SUPPLIED MATERIAL Block Start
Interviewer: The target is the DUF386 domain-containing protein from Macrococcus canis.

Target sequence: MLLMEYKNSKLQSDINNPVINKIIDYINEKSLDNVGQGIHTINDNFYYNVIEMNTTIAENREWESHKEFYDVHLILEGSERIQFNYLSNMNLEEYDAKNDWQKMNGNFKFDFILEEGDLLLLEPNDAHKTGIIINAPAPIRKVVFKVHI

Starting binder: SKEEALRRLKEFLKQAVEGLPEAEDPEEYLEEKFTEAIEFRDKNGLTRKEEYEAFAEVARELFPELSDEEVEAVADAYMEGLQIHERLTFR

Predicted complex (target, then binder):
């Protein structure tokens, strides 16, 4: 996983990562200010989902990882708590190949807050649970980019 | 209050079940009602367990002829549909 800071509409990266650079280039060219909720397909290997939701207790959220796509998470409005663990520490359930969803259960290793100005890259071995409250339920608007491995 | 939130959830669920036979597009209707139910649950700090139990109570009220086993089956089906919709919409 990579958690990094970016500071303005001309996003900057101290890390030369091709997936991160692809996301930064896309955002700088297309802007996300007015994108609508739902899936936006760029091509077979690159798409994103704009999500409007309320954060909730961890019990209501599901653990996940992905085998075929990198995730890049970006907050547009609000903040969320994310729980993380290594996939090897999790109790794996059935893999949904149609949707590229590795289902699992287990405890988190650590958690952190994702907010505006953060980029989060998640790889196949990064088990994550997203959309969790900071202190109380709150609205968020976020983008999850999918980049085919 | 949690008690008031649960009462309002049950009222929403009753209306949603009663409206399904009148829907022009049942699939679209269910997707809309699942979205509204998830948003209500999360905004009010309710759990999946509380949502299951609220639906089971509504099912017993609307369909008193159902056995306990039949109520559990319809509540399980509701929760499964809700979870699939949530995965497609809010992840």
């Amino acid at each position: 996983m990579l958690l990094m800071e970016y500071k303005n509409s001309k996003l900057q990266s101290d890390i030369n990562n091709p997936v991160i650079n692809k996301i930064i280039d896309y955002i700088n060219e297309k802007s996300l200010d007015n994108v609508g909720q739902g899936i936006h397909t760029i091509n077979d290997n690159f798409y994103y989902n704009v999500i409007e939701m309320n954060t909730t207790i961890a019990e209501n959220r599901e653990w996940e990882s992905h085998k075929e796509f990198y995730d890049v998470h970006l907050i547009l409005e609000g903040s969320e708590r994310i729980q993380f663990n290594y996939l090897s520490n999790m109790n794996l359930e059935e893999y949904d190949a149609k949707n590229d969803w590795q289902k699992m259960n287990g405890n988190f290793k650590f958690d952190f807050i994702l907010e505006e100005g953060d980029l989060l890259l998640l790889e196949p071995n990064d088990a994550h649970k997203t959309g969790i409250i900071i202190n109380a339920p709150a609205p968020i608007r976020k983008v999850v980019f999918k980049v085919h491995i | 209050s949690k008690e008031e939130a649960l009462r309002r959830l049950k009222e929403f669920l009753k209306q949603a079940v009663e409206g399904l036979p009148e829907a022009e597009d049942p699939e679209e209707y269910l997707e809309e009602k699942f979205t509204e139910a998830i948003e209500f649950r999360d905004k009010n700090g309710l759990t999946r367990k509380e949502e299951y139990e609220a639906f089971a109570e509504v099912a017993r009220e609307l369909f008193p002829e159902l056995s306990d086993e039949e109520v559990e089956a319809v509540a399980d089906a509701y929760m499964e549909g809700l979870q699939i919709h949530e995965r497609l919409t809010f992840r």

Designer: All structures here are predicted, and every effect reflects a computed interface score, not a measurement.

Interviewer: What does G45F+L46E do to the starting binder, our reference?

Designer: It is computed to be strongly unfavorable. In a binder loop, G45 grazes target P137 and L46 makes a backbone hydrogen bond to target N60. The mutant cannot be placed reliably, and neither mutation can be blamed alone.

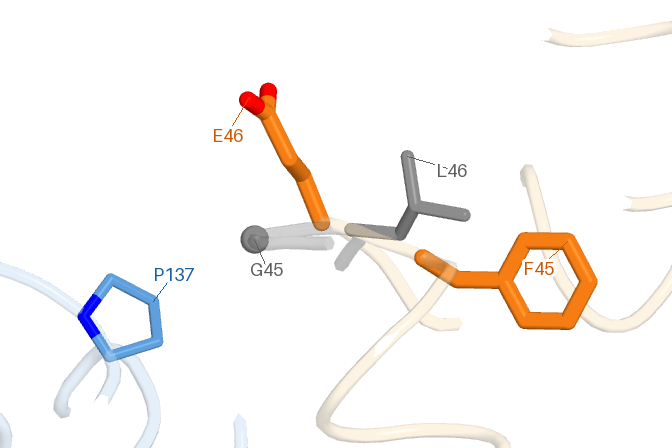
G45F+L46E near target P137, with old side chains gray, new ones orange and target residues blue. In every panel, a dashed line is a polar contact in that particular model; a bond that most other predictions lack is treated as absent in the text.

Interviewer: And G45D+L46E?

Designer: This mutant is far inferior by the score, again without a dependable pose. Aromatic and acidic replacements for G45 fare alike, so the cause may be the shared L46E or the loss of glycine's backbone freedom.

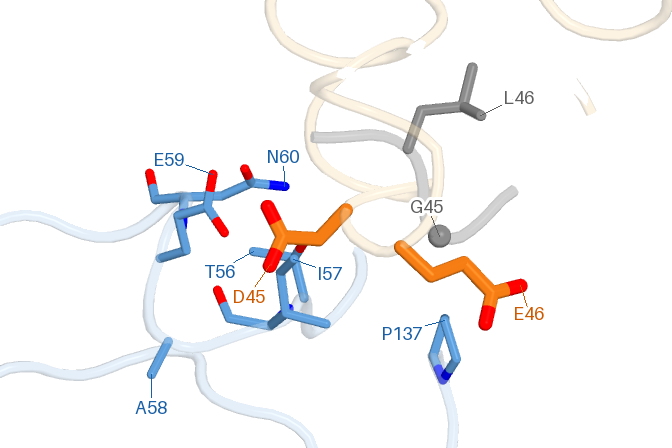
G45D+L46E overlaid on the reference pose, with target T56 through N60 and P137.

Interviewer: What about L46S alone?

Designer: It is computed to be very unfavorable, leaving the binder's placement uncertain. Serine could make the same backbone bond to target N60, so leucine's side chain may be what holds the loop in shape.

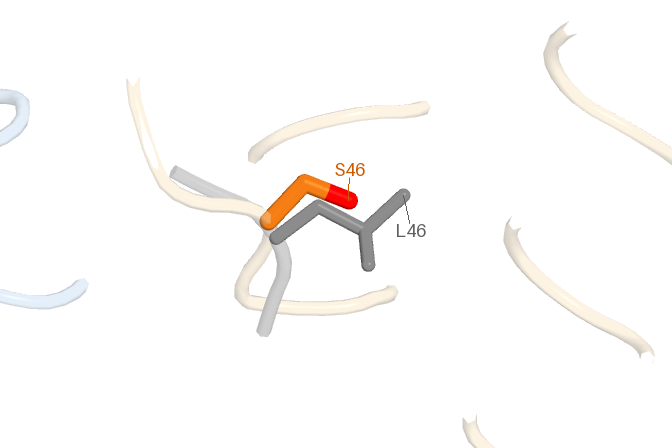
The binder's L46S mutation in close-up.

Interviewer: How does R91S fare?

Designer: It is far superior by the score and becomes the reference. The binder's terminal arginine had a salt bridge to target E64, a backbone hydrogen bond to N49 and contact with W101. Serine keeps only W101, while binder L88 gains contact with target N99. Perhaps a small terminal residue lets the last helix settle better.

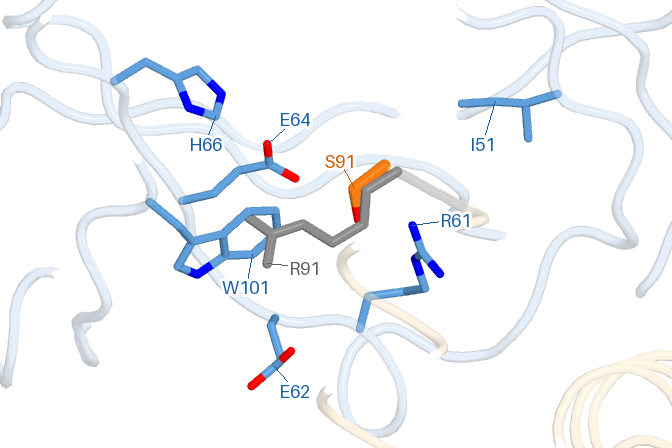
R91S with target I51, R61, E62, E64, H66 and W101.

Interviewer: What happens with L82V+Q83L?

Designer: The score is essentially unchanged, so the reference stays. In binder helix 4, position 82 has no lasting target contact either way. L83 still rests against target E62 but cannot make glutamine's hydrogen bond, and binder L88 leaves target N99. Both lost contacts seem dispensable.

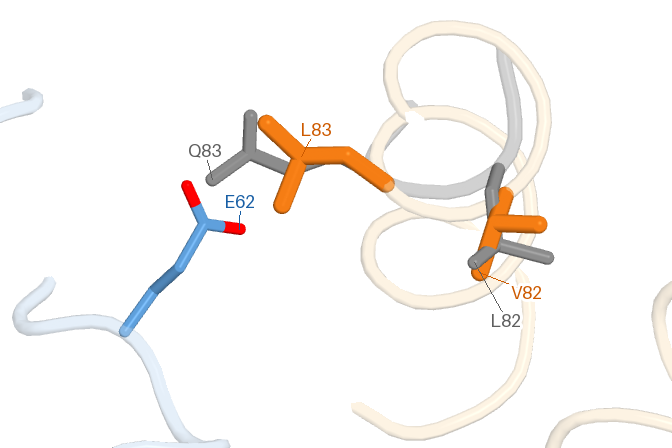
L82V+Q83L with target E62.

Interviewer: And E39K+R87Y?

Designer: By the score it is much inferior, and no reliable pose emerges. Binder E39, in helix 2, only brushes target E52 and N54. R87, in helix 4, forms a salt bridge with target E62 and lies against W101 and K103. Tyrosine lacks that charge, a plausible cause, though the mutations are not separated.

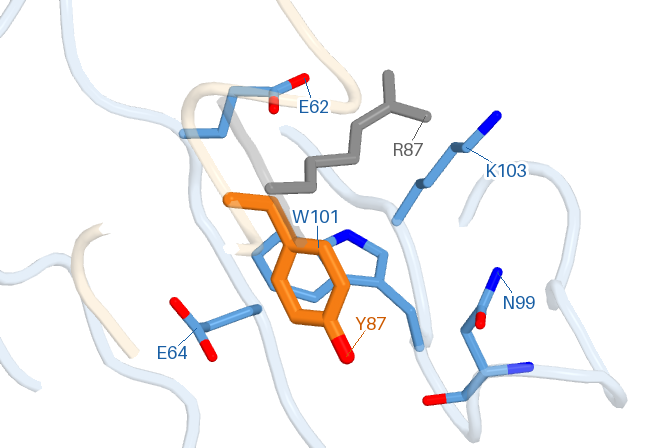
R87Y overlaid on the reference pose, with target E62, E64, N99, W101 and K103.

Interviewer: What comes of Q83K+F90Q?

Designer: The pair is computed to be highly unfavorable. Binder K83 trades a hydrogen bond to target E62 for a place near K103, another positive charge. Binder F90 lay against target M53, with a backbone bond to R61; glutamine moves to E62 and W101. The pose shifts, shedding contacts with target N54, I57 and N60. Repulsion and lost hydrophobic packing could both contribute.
SUPPLIED MATERIAL Block End
Quote word for word only the lines above from the one containing "The binder's L46S mutation in close-up." through the one containing "Interviewer: What happens with L82V+Q83L?". Pictures stay out of your copy.

The binder's L46S mutation in close-up.

Interviewer: How does R91S fare?

Designer: It is far superior by the score and becomes the reference. The binder's terminal arginine had a salt bridge to target E64, a backbone hydrogen bond to N49 and contact with W101. Serine keeps only W101, while binder L88 gains contact with target N99. Perhaps a small terminal residue lets the last helix settle better.

R91S with target I51, R61, E62, E64, H66 and W101.

Interviewer: What happens with L82V+Q83L?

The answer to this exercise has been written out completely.